Australia's Westpac-Melbourne Institute Leading Index rose to 0.8% in February from 0.6% in January, signaling a modest recovery ahead, according to data released Wednesday.
The lift reflects gains from higher commodity prices and a weaker Australian dollar, but these tailwinds are fading as US tariff measures weigh on markets.
The S&P/ASX200 fell 4.2% in February and another 4% in early March.
Commodity prices added 0.43 percentage points to the index.
CommBank Research expects the 2024/25 budget deficit to improve to AU$22.5 billion from the MYEFO estimate of A$26.9 billion (1% of GDP), supported by stronger commodity prices, a weaker dollar, and labor market strength.
Domestic factors like consumer sentiment and labor market expectations added 0.47 points to the index, up from 0.02 points six months ago.
Westpac expects GDP growth to reach 2.2% in 2025, up from 1.3% in 2024 but below the 2.5-3% trend.

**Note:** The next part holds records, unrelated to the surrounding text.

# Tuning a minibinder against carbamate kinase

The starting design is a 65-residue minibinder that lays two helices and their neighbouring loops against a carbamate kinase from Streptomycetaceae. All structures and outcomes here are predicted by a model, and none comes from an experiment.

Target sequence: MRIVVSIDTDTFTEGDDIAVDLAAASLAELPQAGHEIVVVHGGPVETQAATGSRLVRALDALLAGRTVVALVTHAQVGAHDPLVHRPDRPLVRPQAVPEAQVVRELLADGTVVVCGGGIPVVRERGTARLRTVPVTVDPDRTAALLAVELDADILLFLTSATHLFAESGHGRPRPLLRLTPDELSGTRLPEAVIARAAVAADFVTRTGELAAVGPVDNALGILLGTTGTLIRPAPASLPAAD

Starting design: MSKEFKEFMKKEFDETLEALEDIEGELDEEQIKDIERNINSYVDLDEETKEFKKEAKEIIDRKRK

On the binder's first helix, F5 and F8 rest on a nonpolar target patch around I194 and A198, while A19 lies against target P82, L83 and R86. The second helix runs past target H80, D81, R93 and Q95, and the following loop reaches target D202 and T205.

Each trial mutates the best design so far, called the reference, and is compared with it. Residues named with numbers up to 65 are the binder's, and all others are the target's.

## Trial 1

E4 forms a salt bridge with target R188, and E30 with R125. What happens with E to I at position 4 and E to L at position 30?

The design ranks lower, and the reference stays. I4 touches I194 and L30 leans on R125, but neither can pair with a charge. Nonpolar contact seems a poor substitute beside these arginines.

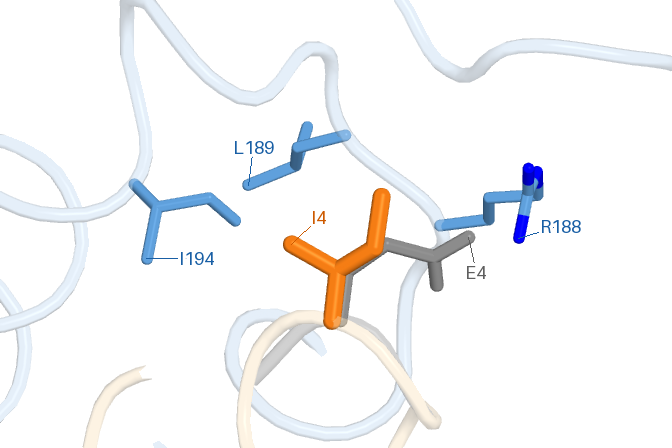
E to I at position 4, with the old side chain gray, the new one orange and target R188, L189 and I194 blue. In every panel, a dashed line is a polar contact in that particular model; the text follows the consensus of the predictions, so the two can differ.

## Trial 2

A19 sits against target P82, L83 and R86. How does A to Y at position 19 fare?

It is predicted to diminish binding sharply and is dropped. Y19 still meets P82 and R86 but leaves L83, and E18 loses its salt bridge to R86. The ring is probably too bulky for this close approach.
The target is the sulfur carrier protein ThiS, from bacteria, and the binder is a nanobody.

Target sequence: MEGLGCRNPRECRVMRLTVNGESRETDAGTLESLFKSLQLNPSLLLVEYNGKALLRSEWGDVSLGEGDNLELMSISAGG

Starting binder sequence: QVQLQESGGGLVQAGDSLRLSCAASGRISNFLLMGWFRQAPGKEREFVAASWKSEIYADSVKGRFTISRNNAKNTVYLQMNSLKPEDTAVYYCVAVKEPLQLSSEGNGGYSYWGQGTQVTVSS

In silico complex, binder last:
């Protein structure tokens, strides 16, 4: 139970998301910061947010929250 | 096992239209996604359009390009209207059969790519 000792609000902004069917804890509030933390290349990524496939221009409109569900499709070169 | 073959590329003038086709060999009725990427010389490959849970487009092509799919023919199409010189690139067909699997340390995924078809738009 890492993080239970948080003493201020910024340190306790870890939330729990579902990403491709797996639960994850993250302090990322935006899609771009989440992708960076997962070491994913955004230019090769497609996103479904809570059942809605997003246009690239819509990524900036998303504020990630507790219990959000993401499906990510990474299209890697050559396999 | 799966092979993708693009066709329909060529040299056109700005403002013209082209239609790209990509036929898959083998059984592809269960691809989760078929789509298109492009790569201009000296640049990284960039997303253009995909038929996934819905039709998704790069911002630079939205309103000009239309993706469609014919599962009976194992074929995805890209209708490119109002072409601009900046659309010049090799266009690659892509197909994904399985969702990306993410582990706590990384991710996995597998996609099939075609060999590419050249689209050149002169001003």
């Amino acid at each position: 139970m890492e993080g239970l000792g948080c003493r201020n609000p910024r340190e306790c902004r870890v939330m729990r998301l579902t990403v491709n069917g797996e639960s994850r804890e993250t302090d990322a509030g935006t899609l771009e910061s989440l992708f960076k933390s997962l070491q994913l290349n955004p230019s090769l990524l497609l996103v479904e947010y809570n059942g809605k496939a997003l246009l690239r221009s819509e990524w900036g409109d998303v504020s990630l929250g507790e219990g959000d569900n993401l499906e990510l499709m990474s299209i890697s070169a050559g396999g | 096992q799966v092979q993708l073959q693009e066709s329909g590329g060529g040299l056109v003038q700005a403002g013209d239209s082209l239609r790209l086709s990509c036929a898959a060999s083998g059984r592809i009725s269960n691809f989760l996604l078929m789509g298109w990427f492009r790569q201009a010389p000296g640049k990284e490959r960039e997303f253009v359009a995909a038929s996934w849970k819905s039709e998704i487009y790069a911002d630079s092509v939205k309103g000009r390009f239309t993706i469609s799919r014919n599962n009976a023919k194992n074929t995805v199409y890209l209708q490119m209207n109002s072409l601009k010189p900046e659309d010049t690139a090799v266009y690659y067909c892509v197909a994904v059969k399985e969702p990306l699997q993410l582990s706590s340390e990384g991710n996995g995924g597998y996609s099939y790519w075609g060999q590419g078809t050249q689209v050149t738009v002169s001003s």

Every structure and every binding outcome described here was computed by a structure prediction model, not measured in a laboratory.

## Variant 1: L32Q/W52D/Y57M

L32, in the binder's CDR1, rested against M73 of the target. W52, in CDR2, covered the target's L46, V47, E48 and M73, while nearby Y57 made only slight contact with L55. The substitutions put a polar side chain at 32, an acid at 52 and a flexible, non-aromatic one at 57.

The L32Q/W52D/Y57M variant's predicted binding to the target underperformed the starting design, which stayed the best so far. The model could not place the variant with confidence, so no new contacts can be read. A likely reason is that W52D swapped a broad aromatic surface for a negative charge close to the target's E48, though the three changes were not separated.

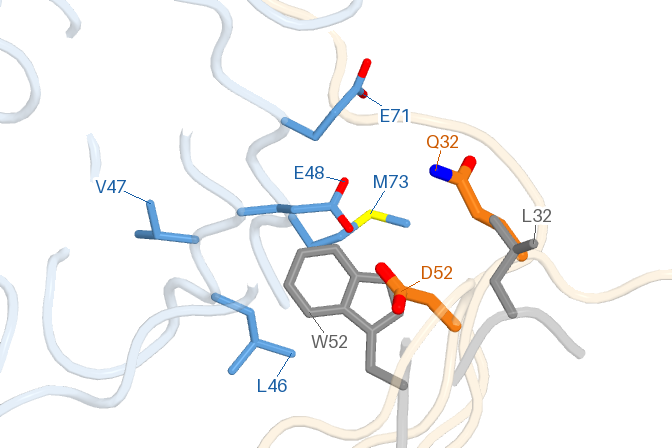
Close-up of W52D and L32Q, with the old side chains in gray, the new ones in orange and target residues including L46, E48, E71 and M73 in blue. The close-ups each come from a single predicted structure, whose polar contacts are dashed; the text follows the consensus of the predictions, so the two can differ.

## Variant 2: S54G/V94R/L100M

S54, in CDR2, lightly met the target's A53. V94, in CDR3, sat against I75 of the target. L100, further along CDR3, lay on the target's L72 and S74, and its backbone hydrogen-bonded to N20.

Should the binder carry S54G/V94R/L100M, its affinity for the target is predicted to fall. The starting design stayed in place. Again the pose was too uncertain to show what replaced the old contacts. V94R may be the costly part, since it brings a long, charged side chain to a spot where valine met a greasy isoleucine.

CommBank sees the 2025/26 deficit widening to AU$49.5 billion from the MYEFO forecast of A$46.9 billion (1.6% of GDP) due to higher spending. A sharp US-China tariff slowdown remains the biggest risk.
Westpac expects the Reserve Bank of Australia to hold rates steady at its March 31-April 1 meeting, with a possible cut in May if inflation eases.